アメリカ農務省の高官によると、鳥インフルエンザを農場に持ち込ませないことが、感染拡大を防ぐ最も有効な方法であるため、バイオセキュリティは、病気の管理において最も重要な側面だと述べた。

次の段階として、この病気の拡大を抑え、鳥の死亡数を制限するためにワクチンを使用することが考えられる。

ウェスナー氏は証言で、卵産業は病気をコントロールするために「積極的な」ワクチン戦略を採用したいと述べ、カルドナ氏は、病気が常在化する場合、ワクチン接種が必要になるだろうと同意した。
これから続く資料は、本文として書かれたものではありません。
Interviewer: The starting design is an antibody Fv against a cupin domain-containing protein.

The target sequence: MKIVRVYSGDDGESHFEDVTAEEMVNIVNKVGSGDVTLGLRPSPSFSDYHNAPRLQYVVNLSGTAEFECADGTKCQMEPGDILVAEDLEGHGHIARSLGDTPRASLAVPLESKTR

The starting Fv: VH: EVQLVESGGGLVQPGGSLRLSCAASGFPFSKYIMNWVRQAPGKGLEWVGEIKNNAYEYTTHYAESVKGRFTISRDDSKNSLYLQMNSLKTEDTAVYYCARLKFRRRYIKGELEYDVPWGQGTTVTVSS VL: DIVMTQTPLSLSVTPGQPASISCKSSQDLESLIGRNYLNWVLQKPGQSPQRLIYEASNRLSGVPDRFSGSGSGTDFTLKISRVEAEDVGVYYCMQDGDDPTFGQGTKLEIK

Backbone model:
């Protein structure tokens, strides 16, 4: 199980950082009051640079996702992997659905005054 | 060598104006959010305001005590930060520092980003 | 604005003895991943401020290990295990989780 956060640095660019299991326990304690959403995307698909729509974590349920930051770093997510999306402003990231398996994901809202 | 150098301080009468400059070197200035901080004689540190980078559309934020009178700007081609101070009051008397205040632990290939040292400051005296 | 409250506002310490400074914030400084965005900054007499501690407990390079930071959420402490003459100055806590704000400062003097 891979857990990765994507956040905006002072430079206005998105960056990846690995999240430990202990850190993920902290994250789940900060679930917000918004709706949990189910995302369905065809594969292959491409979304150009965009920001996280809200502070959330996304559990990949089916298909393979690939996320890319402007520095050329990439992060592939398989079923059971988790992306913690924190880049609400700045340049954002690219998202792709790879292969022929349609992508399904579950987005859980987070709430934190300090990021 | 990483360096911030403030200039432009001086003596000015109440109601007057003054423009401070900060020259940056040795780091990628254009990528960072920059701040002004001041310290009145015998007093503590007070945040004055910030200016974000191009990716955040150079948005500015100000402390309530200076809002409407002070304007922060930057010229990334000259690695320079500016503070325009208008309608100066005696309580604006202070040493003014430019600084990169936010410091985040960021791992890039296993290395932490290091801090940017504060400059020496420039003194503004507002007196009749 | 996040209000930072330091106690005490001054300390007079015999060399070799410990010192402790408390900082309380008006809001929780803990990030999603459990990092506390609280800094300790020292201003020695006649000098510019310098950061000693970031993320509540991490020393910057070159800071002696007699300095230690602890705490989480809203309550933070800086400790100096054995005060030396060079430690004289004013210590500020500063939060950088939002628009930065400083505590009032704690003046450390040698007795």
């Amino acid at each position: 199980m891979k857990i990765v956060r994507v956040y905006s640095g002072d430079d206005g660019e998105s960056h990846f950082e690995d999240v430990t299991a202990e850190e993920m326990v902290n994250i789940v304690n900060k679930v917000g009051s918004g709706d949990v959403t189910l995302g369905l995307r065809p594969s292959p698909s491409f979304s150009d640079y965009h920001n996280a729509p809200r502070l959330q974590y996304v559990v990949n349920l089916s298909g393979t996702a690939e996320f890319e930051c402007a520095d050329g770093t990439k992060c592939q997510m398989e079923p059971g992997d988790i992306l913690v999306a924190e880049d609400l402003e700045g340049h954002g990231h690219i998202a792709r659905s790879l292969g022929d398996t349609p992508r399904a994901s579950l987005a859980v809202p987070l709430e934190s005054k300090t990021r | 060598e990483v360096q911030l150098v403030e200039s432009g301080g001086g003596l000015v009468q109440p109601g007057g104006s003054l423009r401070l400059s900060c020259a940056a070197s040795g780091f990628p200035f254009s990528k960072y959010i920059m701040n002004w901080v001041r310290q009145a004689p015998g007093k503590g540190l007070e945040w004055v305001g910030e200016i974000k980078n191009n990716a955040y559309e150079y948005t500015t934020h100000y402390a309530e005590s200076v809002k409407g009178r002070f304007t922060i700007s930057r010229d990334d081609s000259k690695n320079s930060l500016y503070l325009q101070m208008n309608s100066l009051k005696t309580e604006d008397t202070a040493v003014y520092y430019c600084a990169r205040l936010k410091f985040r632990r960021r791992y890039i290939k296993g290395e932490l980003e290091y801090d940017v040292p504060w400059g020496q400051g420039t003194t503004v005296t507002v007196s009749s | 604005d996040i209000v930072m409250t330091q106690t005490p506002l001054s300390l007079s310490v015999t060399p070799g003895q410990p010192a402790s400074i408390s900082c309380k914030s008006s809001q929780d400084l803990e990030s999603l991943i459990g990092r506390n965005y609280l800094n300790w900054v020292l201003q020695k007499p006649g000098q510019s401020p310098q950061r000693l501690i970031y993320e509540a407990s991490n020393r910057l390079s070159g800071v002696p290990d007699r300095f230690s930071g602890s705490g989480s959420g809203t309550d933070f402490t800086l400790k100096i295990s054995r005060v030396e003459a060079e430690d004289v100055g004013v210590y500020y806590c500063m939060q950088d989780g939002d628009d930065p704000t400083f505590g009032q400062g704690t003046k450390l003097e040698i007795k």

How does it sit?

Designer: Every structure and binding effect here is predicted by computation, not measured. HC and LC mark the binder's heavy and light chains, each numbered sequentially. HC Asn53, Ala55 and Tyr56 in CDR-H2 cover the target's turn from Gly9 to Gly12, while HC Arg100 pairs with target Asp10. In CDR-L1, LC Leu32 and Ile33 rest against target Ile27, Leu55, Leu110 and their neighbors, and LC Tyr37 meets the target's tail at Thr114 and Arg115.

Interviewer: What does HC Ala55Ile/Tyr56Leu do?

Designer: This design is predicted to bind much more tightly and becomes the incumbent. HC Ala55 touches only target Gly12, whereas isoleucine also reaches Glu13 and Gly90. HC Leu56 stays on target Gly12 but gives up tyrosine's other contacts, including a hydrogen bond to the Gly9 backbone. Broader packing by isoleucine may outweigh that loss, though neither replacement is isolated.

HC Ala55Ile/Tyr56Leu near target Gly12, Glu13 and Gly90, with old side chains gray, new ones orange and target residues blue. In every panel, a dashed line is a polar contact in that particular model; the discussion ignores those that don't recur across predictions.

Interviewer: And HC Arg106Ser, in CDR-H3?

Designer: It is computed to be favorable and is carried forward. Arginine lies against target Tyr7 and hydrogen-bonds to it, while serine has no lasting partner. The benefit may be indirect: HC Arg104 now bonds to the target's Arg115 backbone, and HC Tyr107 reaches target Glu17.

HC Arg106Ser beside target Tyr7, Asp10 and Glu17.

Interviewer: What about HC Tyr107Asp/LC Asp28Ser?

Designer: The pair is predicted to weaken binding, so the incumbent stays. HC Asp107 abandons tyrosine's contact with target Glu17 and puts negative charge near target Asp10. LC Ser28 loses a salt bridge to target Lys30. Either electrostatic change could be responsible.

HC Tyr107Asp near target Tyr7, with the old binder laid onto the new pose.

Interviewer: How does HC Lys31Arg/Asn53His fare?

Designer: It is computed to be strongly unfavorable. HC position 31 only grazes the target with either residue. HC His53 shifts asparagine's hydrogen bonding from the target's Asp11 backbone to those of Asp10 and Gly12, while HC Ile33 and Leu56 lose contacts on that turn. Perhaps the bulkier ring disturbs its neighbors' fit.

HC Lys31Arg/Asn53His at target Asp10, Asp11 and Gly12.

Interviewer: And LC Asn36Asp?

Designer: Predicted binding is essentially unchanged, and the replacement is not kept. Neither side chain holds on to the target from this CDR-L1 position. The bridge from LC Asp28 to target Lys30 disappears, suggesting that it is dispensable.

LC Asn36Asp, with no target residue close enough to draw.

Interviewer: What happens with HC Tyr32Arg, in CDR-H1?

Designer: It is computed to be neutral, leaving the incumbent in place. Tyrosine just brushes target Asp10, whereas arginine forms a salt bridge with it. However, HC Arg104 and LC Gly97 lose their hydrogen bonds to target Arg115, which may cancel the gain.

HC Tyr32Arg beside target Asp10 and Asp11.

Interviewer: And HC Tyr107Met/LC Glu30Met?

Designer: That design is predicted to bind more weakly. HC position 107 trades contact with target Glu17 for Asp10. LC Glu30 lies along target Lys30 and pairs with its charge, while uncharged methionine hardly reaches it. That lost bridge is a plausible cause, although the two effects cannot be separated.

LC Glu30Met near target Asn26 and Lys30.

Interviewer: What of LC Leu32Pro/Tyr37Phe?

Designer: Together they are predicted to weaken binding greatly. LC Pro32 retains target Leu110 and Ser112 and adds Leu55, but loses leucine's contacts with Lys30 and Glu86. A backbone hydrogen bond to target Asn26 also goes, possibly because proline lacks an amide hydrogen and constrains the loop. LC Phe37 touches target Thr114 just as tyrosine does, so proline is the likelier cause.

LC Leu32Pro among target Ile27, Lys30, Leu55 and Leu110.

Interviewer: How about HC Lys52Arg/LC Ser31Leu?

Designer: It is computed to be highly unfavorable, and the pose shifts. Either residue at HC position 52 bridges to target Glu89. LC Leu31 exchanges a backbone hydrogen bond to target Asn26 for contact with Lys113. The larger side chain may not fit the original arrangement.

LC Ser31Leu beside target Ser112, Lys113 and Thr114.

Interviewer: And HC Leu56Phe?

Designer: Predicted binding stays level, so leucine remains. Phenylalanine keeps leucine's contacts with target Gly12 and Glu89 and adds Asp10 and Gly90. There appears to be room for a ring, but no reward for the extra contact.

しかし、ワクチン接種を決定することは、重大な国際貿易の問題を引き起こし、さらに難しい公衆衛生の問題を引き起こす可能性がある。

ワクチン接種は、はるかに大きな鶏肉産業に深刻な影響を与えるだろうと言い、加えて、アメリカ家禽鶏卵輸出協会のグレッグ・D・タイラー会長兼CEOは、ワクチン接種を受けた鳥から作られた家禽製品が知らずに病気を広める恐れがある。

この懸念から、58億ドル規模の家禽輸出事業のうち最大30億ドル分が、アメリカからの家禽製品の輸入を、停止する可能性があると述べたのである。